# [Records]
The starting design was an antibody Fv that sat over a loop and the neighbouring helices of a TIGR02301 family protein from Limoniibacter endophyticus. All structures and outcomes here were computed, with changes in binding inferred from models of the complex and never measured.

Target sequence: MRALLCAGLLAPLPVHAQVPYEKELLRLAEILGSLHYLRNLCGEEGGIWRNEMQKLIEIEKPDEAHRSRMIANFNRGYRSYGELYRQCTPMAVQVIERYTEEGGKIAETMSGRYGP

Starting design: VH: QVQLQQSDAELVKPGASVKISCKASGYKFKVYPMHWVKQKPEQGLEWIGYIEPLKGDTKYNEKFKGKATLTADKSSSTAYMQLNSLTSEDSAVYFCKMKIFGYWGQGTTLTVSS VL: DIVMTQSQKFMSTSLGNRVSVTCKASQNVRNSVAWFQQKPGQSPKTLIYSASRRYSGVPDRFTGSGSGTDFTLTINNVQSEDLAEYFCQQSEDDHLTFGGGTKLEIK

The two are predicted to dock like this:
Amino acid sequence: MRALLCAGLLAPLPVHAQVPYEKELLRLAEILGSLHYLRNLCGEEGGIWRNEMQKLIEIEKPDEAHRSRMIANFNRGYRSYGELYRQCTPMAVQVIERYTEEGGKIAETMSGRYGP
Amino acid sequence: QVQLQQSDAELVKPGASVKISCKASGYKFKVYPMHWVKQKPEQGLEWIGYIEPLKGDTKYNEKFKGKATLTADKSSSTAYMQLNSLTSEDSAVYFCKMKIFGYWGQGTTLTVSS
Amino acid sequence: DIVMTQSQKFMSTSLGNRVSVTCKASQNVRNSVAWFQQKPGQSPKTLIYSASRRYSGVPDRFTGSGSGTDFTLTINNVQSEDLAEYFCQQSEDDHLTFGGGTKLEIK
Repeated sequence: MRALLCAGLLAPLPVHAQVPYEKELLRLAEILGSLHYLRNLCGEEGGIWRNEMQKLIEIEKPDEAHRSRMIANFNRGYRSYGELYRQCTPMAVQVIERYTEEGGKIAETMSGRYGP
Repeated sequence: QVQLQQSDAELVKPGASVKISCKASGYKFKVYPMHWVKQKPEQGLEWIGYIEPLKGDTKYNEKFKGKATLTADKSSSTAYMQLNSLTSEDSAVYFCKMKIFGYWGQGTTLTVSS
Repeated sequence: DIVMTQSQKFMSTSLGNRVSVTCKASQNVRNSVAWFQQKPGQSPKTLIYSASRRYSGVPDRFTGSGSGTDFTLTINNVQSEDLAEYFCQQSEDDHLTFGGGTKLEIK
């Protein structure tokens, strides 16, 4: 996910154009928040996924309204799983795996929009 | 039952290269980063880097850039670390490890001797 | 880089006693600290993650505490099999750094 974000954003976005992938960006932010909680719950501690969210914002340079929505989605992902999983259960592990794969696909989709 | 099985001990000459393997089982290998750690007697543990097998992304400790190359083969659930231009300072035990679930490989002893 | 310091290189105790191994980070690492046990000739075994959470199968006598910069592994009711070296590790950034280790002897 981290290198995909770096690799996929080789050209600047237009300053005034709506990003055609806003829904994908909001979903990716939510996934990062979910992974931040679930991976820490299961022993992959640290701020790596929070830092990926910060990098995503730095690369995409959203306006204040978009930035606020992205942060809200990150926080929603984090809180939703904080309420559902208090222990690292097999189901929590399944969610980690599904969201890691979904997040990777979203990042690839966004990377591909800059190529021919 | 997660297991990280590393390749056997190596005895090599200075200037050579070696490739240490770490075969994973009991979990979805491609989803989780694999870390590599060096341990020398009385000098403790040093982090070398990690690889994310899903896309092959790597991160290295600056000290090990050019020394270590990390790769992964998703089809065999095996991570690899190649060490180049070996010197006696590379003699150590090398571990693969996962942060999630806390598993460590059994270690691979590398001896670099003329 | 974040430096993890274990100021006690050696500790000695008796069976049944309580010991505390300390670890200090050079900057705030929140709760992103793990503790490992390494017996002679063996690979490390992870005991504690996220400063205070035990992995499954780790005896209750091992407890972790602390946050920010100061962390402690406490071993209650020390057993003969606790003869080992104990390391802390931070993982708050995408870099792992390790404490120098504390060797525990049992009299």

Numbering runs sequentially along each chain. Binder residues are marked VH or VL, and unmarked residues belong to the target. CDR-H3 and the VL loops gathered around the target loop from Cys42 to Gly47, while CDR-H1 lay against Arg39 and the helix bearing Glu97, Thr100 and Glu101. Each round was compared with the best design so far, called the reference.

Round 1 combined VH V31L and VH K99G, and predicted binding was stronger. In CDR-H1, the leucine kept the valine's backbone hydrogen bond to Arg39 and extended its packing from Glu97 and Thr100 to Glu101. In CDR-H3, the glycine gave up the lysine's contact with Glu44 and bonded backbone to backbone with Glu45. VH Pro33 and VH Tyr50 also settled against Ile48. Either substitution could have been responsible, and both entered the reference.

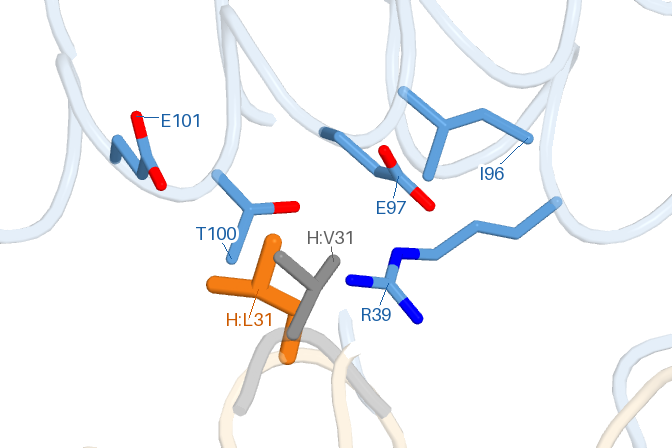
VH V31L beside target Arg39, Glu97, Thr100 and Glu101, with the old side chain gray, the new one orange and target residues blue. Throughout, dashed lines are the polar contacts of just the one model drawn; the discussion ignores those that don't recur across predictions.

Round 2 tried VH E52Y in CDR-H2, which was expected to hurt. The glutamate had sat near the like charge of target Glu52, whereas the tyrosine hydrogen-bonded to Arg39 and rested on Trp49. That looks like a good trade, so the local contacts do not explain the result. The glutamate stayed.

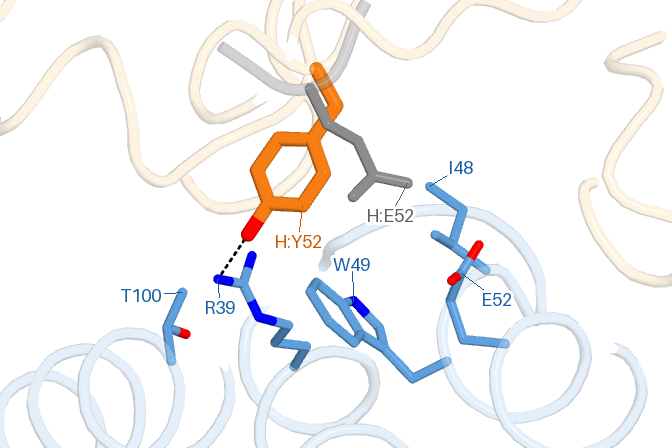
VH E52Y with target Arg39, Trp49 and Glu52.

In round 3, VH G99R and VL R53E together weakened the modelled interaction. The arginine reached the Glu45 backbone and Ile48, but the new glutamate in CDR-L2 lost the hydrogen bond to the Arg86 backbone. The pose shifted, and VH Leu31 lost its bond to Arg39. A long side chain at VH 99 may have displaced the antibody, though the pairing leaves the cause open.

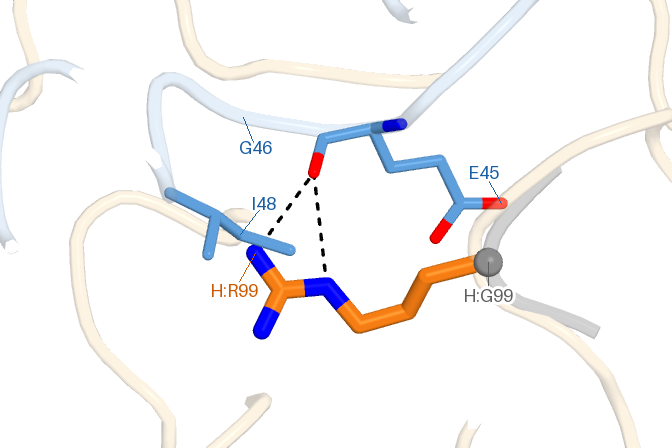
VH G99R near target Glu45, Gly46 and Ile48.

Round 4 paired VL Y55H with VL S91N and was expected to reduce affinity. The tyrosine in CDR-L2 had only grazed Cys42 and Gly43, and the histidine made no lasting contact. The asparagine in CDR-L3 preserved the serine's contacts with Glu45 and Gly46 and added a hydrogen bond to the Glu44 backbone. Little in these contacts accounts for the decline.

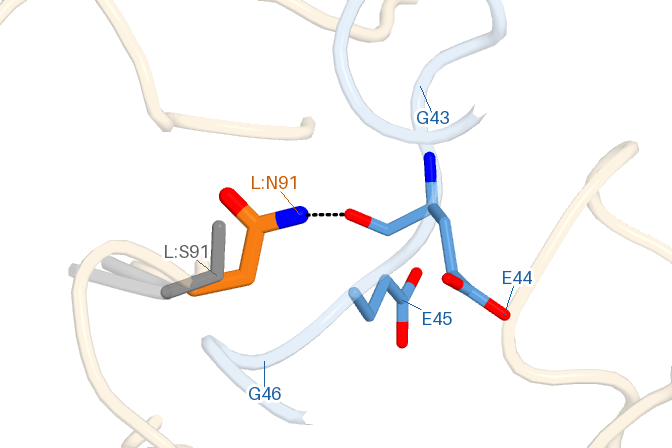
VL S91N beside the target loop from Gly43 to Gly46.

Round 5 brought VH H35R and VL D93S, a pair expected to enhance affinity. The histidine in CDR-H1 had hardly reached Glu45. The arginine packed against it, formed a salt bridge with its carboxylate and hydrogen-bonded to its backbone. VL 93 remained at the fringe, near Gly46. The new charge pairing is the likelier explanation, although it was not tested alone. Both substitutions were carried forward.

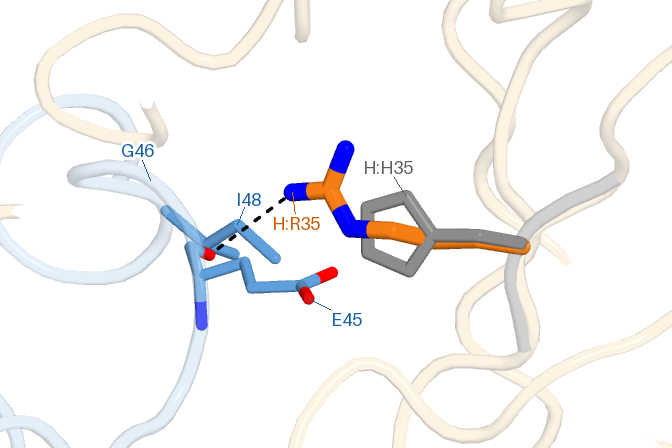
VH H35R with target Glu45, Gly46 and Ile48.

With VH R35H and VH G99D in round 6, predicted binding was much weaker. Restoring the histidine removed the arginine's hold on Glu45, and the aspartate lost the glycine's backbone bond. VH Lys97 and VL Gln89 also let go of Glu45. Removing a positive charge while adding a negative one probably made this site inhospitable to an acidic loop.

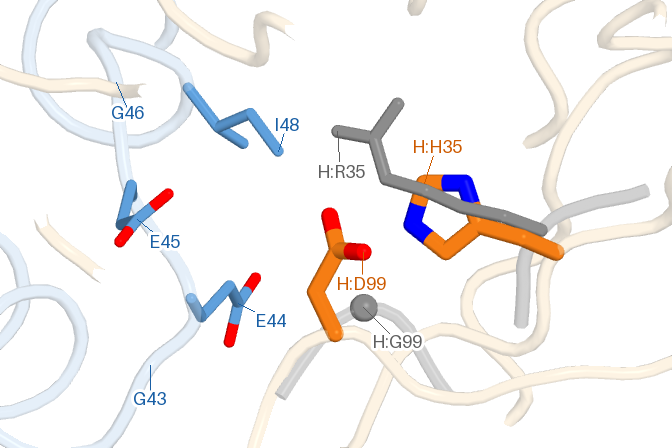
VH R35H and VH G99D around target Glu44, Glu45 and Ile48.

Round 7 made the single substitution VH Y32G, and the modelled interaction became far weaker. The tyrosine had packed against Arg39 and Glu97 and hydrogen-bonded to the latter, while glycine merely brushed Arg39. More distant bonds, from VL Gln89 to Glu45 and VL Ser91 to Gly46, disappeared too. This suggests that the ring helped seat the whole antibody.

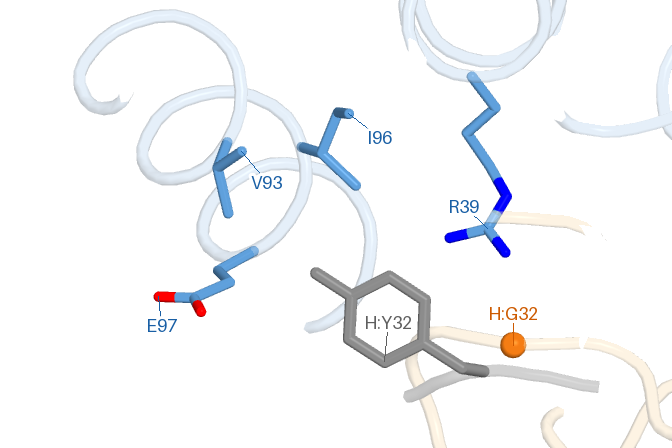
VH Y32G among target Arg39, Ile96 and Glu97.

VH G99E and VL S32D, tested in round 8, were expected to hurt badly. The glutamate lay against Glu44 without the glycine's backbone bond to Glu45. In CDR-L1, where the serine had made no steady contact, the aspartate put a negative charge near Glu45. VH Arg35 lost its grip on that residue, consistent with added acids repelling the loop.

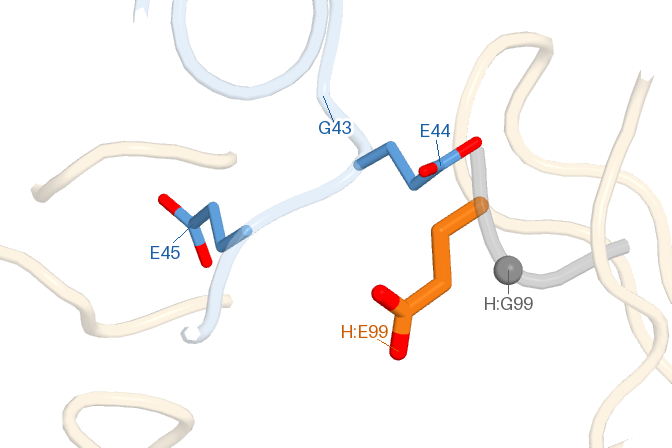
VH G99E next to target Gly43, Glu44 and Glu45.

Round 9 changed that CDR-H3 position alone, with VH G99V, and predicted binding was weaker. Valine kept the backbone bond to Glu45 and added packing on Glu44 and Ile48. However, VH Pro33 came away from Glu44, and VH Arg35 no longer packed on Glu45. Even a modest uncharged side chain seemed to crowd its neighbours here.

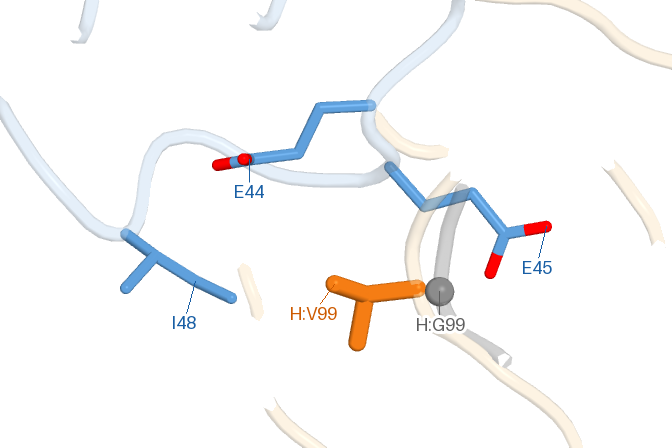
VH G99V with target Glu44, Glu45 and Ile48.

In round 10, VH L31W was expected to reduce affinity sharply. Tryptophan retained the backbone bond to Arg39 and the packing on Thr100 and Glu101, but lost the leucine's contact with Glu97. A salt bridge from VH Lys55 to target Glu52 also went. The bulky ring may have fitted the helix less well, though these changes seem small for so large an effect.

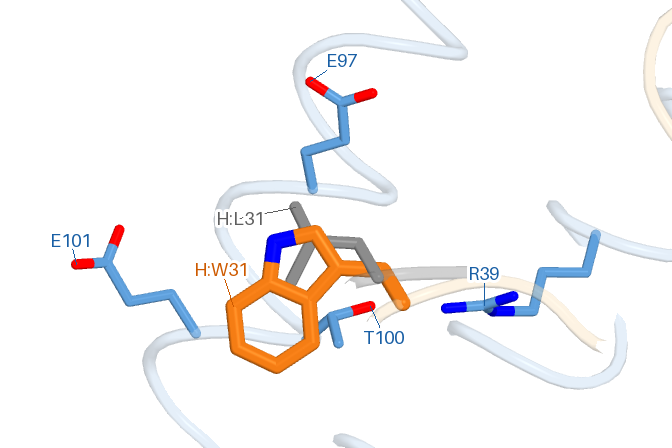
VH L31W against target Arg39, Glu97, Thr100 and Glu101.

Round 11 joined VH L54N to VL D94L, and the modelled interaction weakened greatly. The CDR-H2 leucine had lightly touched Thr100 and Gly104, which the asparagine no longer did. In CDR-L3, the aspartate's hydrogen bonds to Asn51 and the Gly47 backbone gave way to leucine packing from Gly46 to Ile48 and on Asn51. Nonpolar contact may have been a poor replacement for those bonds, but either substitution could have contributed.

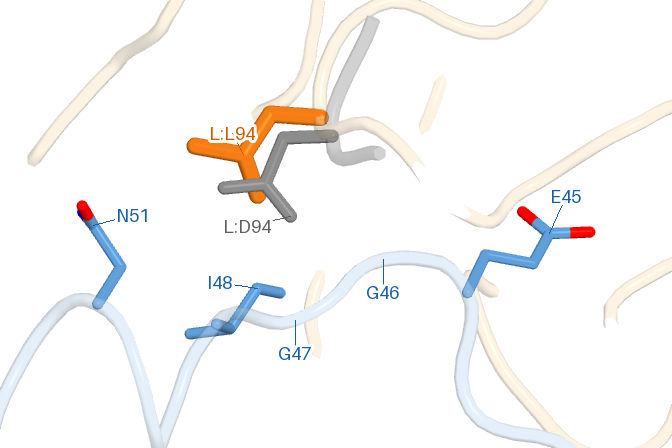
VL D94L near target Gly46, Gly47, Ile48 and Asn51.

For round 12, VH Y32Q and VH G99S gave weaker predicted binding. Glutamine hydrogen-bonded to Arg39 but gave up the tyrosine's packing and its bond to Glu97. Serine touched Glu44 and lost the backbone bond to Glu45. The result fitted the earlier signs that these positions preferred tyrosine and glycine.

# [Problem statement]
Starting at the line containing "VH H35R with target Glu45, Gly46 and Ile48." and stopping at the line containing "VH Y32G among target Arg39, Ile96 and Glu97.", output every line above exactly, both ends included, with pictures omitted.

# [Output of the task]
VH H35R with target Glu45, Gly46 and Ile48.

With VH R35H and VH G99D in round 6, predicted binding was much weaker. Restoring the histidine removed the arginine's hold on Glu45, and the aspartate lost the glycine's backbone bond. VH Lys97 and VL Gln89 also let go of Glu45. Removing a positive charge while adding a negative one probably made this site inhospitable to an acidic loop.

VH R35H and VH G99D around target Glu44, Glu45 and Ile48.

Round 7 made the single substitution VH Y32G, and the modelled interaction became far weaker. The tyrosine had packed against Arg39 and Glu97 and hydrogen-bonded to the latter, while glycine merely brushed Arg39. More distant bonds, from VL Gln89 to Glu45 and VL Ser91 to Gly46, disappeared too. This suggests that the ring helped seat the whole antibody.

VH Y32G among target Arg39, Ile96 and Glu97.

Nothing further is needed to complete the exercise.